Karlsbad/ Karlovy Vary

Lesedauer:

2–4 Minuten

/ Veröffentlicht am:

Warmbad, Warmes Bad, Wary, Teplawoda

Im Rahmen unseres Ausfluges nach Tschechien mit Besuch der Stadt Loket haben wir auch einen Abstecher in den mondänen Kurort Karlsbad unternommen. Ich war ehrlich beeindruckt von dieser wunderschönen Stadt, die ich nur noch aus der Kindheit kannte.

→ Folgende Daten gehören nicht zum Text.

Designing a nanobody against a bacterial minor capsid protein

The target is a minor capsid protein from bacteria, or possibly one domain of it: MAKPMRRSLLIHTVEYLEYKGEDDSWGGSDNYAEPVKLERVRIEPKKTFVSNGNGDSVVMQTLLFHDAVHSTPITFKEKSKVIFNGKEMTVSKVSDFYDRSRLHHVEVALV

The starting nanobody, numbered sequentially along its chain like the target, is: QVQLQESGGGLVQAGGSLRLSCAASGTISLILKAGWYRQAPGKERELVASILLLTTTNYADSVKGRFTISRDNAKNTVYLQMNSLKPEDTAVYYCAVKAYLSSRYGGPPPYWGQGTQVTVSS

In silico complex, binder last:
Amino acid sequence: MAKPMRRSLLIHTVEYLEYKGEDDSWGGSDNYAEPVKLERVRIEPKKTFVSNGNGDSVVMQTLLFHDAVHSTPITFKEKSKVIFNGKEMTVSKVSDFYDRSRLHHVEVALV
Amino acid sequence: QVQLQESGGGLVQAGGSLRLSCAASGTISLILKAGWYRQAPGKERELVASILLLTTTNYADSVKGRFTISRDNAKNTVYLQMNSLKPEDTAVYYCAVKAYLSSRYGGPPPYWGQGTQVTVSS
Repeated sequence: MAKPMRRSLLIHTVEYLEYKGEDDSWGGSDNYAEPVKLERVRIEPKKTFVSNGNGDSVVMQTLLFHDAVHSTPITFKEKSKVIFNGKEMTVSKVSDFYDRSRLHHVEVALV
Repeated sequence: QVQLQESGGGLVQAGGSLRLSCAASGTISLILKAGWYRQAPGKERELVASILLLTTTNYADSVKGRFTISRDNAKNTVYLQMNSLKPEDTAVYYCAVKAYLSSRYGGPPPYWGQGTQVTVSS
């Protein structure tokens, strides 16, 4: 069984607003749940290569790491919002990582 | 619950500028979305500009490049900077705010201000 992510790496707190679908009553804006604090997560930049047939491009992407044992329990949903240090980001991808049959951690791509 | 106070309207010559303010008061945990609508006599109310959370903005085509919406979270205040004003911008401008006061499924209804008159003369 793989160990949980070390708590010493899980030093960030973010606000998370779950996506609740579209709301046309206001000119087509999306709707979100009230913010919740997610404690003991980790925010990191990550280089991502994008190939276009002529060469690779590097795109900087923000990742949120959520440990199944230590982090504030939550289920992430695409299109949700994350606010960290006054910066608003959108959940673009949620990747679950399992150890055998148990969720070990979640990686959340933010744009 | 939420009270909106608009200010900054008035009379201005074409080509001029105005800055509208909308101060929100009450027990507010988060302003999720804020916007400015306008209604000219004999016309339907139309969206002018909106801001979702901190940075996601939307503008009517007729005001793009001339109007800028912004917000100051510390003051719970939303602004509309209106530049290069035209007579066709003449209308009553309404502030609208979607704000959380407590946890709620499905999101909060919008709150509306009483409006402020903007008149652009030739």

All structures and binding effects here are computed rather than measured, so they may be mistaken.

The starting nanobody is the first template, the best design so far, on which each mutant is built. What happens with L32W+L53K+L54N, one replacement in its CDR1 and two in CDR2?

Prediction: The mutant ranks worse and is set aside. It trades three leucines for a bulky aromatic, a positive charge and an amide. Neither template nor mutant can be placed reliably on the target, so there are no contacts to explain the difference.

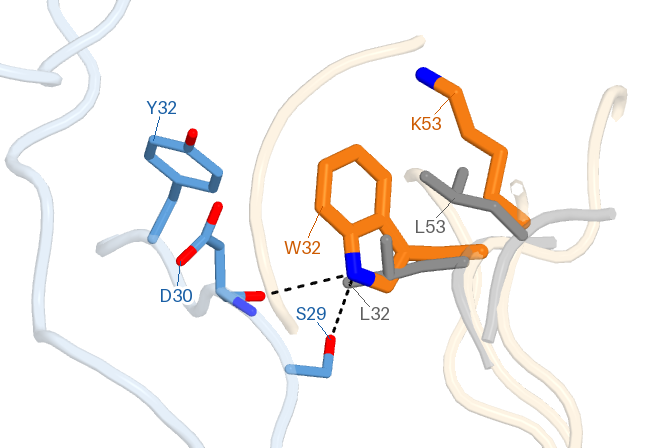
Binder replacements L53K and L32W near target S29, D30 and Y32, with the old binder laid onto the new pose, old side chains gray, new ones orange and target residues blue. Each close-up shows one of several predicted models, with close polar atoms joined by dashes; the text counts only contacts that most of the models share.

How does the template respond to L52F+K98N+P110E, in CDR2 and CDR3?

Die Heilwirkung der Karlsbader Thermalquellen, aktuell 12 an der Zahl und bis 73 Grad heiß, ist wohl schon im 14. Jahrhundert bekannt gewesen. Die Quellen wurden zunächst für Bäder genutzt, ab dem 16. Jahrhundert auch für Trinkkuren. Der Kurbetrieb wurde vor allem 1711 und 1712 durch die Besuche des russischen Zaren Peters des Großen gefördert. 

In der Mitte des 19. Jahrhunderts erlebte der Badebetrieb einen wesentlichen Aufschwung. Der Balneologe und kaiserliche Leibarzt Josef von Löschner verhalf mit seinen Publikationen über die böhmischen Bäder und die Wirkung ihrer Heilwässer Karlsbad zu einer Blütezeit als Kurort von Weltruf. Entscheidend dafür war auch der Anschluss an das europäische Eisenbahnnetz im Jahr 1870.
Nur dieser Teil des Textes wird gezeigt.